1967 savaşından bu yana İsrail işgali altında bulunan Golan Tepeleri sakinlerinden oluşan 538 kişi de Suriye’nin farklı şehirlerinde halkla görüşmelerde bulunuyor.

Öte yandan Suriye muhalefeti başkent Şam’ın kenar mahallelerinden birinde bir toplantı düzenleyerek; ‘Despot rejimin devrilmesinin ve devrimin barışçı yollarla gerçekleşmesinin zaruretine’ vurgu yaptı. Muhalefetin açıklamasında dikkati çeken en önemli nokta; ‘Gösterilerin silahlı direnişe dönüşmemesi’ konusunda uyarıydı. Çağrıda silahlı çatışma çağrılarına uyulmamasının gerektiğini belirtti.

Arap milliyetçisi, Marsist, solcu ve Kürt Partilerinin temsilcilerinden oluşan yaklaşık 300 kişinin katılımı ile Şam’ın Halbun Kasabası’nda gerçekleştirilen toplantının ardından yapılan basın toplantısında konuşan Ulusal Koalisyon organizatörlerinden Hasan Abdulazim; ‘Güvenliğe dayalı despot rejim sona ermelidir. Bu Baas ve Cephe Partilerinin ortadan kaldırılacağı anlamına gelmez, suç işlemeyenler ve eli kana bulanmayanları vatanın tekrar inşa edilmesi için aramıza kabul etmeye hazırız.’ Dedi.

Basın toplantısından sonra okunan sonuç bildirisinde; ‘Güvenlik temeline dayandırılarak kurulmuş olan despot rejimin yıkılması amacıyla, -silahsız olmak kaydıyla- ülkedeki bütün siyasi oluşumlara devrime katılma çağrısında bulunuldu. Suriye halkı özgürlük, demokrasi ve saygınlığına tekrar kavuşana kadar mücadeleye devam edilmesinin gereği’ ifade edildi.

Silahsız gösteri düzenleyen insanların güvenlik güçleri tarafından öldürülmesinin, ‘silahlı intikam saldırılarının’ nedeni olduğunun altı çizilen bildiride, gerçek sorumlunun askeri yöntemlerle göstericileri dağıtmakta ısrar eden Suriye yönetimi olduğu vurgulandı.  
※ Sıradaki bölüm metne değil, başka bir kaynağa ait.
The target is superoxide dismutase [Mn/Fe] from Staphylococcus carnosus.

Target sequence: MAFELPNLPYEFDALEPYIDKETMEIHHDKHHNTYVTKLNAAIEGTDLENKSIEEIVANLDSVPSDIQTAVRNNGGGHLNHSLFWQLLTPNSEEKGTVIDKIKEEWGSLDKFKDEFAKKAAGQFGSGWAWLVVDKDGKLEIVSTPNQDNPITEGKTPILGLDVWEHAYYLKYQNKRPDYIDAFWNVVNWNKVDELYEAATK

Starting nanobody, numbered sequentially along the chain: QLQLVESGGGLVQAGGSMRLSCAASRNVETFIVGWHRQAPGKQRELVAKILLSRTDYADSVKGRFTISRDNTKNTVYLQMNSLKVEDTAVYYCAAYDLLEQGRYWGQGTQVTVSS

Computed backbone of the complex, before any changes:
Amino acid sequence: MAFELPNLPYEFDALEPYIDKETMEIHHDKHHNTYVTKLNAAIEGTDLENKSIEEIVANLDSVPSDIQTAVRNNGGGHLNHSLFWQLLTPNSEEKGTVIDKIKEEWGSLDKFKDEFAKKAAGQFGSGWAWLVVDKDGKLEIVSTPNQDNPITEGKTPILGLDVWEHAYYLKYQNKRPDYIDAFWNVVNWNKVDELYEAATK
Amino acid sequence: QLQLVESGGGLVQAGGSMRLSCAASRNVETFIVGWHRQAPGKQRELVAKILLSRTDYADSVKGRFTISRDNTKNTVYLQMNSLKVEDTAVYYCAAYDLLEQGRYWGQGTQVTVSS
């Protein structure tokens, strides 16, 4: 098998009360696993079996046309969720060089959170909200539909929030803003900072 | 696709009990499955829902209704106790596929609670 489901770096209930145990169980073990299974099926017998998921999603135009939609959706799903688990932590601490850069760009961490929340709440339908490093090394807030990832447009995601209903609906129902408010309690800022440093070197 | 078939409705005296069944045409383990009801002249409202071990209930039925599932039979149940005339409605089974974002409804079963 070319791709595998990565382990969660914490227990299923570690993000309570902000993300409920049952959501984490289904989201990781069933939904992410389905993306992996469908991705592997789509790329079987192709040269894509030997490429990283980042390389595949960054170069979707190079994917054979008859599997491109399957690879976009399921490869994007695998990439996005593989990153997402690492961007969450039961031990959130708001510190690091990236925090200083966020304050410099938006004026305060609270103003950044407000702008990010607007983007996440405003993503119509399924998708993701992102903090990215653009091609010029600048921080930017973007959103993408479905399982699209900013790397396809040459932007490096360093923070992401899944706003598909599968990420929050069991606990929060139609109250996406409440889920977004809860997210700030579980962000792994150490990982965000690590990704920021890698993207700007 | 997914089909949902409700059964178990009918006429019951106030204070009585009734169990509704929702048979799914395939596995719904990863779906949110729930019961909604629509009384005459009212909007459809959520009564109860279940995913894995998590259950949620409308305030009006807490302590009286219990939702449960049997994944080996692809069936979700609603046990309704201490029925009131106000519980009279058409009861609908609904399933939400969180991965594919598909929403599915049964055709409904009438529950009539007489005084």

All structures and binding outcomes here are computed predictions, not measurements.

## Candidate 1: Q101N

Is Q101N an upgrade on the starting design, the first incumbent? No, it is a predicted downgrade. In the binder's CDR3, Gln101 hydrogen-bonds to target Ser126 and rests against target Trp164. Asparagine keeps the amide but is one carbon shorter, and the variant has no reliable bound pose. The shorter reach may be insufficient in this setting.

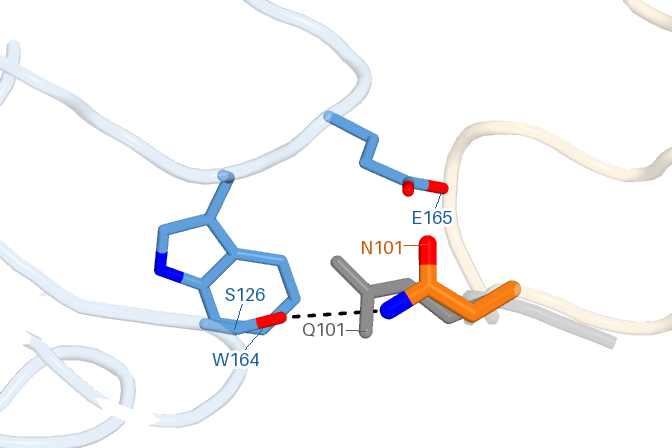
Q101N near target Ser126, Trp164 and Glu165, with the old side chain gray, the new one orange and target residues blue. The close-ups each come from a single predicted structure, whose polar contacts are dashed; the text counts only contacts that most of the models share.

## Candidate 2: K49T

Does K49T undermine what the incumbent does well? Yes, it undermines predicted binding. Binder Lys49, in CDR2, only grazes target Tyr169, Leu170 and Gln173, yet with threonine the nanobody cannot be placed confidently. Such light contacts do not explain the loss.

Bildiride mezhep ve etnik grupların silahlandırılması da kınandı ve bu tür politikaların son derece tehlikeli olduğu belirtildi.

Geçen cumartesi günü Şam’da gerçekleştirilen, ancak Suriye muhalefetinin omurgasının oluşturan İslami hareketlerin yer almadığı bu Suriye muhalefeti konferansı Antalya, Ankara, İstanbul ve Brüksel toplantılarının ardından düzenlenen beşinci toplantıydı. Suriye muhalefeti tarafından daha önce Şam’da bir konferans düzenleneceği açıklanmış, ancak ordunun müdahalesinin ardından bu toplantı iptal edilmişti.

Rus heyetin Suriye gezisi ve Suriye muhalefetine rejim tarafından verilen konferans yapma izni, Kaddafi rejiminin Libya’da devrilmesinin ardından köşeye sıkışan Esad’ın durumu kurtarma manevrası olarak yorumlanıyor.

Suriye’de halk ayaklanmasının altı ayını doldurması ve her geçen gün ölenlerin sayısında yaşanan artışın, ülke muhalefetini silaha sarılmaya zorlayabileceği öngörülüyor. Uzmanlar Suriye’ye dış müdahale ihtimalinin en azından şimdilik zayıf olduğunu belirtiyor.